Carbohydrate supplementation such as maltodextrins and starch have been proposed as possible alternatives in patients with cholestasis at high risk of hypoglycaemia, also taking into account that the increase in lipid supplementation is limited due to poor absorption [15]. However, studies in preterm animals have shown that supplementation with maltodextrins leads to alterations in the bacterial flora with production of gas and metabolites such as short-chain acids resulting in an increased risk of necrotizing enterocolitis (NEC), currently, no studies have investigated efficacy and safety of maltodextrins in infants and older children [16] and an adverse reaction had never been described in this population. It should be considered that severe abdominal bloating and diarrhea can occur, because of maldigestion due to the enzymatic immaturity of amylases at an early age [2].

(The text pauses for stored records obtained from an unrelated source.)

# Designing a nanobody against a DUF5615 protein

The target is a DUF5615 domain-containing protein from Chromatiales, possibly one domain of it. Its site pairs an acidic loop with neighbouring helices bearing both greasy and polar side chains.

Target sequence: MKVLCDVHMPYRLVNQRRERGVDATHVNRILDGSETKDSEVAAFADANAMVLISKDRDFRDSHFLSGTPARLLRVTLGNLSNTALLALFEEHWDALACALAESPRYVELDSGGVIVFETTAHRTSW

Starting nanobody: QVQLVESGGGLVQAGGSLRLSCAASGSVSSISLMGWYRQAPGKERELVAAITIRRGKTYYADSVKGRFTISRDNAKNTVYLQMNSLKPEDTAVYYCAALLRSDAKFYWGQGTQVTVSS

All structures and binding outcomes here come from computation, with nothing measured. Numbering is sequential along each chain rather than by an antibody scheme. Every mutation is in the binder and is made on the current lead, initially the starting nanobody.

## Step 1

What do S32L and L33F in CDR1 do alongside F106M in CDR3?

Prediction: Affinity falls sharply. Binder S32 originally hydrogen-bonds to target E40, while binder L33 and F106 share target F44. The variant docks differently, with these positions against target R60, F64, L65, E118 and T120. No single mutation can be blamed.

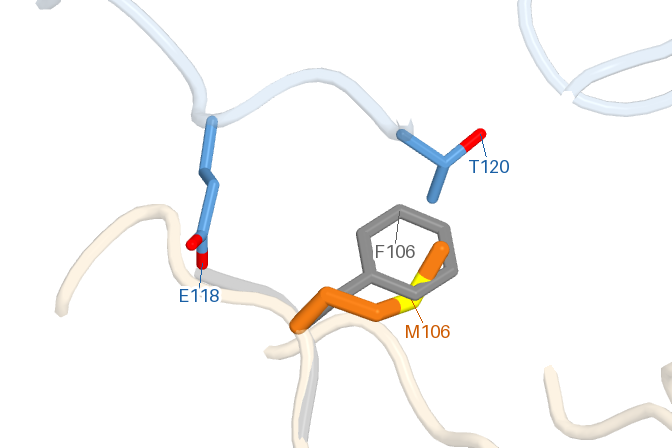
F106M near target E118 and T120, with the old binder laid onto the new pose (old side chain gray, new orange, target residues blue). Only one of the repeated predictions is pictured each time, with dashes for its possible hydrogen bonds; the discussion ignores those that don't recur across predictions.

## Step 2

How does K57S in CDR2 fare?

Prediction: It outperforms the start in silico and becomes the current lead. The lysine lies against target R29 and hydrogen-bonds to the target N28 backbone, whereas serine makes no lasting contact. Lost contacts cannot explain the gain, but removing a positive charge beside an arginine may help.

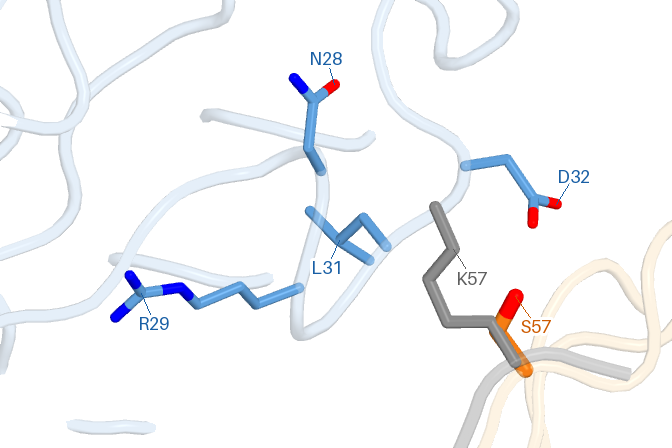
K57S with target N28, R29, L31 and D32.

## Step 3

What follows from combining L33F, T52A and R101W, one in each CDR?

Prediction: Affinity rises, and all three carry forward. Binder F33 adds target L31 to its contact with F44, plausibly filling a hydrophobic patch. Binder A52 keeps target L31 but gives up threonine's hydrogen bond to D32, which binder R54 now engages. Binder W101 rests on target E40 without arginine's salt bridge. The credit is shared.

In our patient persistence of adbominal symptoms after maltodextrins discontinuation and symptoms relief with the introduction of extensively hydrolyzed based formula are suggestive of a non-IgE mediated cow milk allergy (CMA), more than maldigestion. However, our case has some limitations: the main one is that an oral food test was not performed to confirm the diagnosis of non-IgE CMA, as the parents refused to do it [17]. The second limitation was that intake of different sources of maltodextrin have not been studied.

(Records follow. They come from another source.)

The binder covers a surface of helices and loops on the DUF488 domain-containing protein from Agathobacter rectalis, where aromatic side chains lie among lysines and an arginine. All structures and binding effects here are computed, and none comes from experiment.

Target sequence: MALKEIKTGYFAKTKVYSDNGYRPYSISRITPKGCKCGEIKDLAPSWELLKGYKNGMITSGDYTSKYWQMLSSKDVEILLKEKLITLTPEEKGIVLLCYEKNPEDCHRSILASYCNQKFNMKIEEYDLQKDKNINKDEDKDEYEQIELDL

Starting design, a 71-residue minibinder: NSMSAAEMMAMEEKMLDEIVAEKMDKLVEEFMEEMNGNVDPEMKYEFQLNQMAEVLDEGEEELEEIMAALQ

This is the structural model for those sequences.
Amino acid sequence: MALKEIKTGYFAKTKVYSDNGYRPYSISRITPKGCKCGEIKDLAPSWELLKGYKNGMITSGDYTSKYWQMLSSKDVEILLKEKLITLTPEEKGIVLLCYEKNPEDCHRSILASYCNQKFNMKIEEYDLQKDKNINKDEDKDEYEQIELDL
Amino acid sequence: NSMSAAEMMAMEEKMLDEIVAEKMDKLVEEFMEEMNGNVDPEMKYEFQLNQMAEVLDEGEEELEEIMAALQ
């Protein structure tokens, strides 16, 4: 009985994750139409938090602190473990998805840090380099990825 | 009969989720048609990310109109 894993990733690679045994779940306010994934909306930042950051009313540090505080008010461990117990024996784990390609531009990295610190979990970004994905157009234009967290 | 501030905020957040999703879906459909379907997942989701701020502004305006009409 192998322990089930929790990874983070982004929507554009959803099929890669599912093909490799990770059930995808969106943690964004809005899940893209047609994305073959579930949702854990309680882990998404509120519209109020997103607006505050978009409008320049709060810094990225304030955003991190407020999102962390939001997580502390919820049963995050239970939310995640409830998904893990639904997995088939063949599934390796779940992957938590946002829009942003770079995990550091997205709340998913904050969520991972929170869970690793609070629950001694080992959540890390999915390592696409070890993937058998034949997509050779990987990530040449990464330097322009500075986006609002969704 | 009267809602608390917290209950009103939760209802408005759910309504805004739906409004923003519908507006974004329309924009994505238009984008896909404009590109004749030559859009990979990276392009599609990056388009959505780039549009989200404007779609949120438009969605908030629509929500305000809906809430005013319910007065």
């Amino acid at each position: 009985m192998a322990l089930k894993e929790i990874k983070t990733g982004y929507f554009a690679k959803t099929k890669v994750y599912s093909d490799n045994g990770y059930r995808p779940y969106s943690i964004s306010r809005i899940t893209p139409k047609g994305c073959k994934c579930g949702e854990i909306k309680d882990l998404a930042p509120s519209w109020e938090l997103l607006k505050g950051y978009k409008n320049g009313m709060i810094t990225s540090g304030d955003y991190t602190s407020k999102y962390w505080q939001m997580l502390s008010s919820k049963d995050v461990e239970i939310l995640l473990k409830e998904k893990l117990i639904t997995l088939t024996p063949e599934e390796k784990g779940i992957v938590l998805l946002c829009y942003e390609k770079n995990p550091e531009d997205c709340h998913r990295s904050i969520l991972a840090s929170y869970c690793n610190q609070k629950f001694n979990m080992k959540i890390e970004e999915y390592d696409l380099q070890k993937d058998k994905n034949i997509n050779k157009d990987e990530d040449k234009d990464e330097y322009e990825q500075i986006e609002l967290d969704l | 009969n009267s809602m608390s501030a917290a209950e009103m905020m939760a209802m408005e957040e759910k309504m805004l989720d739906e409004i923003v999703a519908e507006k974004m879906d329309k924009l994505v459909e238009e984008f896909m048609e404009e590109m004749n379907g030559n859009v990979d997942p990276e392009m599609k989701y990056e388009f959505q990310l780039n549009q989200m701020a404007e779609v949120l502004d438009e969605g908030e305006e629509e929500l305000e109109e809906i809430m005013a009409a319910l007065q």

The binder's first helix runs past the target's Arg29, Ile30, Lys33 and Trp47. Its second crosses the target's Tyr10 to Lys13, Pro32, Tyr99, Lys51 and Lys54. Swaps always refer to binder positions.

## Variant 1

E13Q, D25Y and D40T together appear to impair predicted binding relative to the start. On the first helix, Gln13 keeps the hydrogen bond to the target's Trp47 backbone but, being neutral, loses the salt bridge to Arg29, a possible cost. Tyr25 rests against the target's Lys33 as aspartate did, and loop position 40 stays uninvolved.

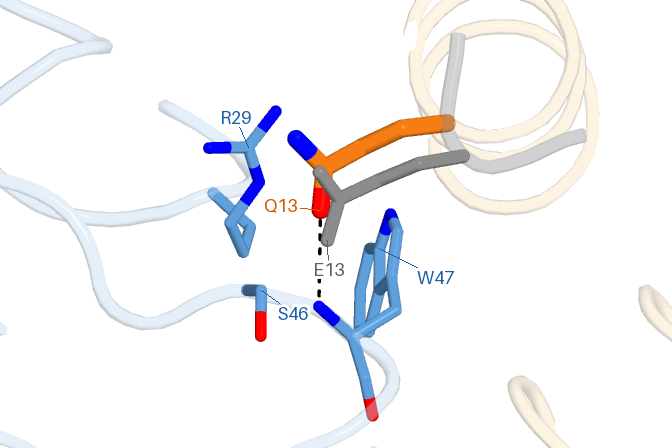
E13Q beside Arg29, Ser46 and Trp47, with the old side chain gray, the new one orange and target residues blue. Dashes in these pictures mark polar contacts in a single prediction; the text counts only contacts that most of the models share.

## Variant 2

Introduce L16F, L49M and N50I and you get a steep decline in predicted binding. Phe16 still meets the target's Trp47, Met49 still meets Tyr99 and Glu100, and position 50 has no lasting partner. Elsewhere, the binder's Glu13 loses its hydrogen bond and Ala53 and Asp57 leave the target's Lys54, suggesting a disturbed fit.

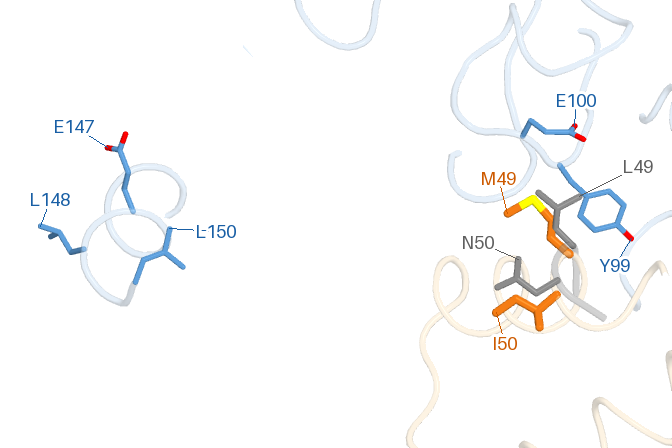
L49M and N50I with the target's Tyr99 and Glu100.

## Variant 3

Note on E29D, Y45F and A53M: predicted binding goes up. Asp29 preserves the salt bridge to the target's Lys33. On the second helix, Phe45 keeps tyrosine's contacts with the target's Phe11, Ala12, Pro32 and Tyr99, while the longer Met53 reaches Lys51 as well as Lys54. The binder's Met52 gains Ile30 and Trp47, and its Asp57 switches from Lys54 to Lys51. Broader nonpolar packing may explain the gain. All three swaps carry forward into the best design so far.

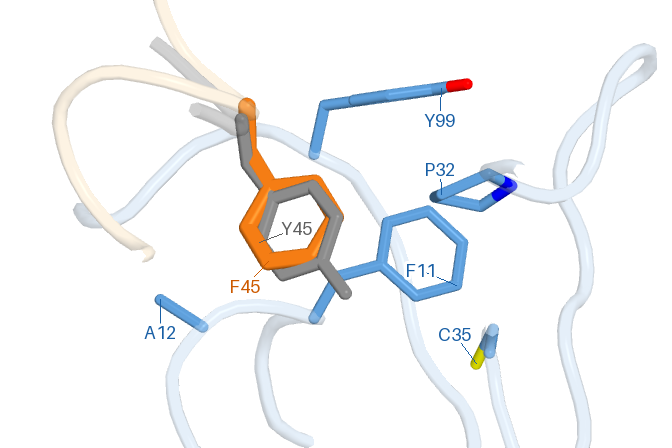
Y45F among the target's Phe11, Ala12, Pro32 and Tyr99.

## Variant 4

Our description reports a rare case of non-syndromic bile duct paucity. To our knowledge, this is the first case reported of maltodextrins intolerance in a preterm infant, complicated by a non-IgE mediated cow-milk allergy, which made the nutritional management even more difficult to deal with and interpret. Our case suggests the importance of a multidisciplinary approach and possible switch to an hypoallergenic formula, based on extensively hydrolyzed proteins, in case of symptoms persistence with the use of whole protein based formula intended for cholestasis. Moreover, we suggest caution in supplementing with carbohydrates infants and careful monitoring adverse reaction during the dose increase for possible complication. There are several gaps and lack of studies on the efficacy of different strategies in paediatric patients with cholestasis, also regarding maltodextrin supplementation. Commercial preparations for hepatopatic patients contain higher concentrations of MCTs (30–50%) and BCAAs, but personalized strategies must be tailored to each patient based on comorbidities, clinical response, and specificrequirements.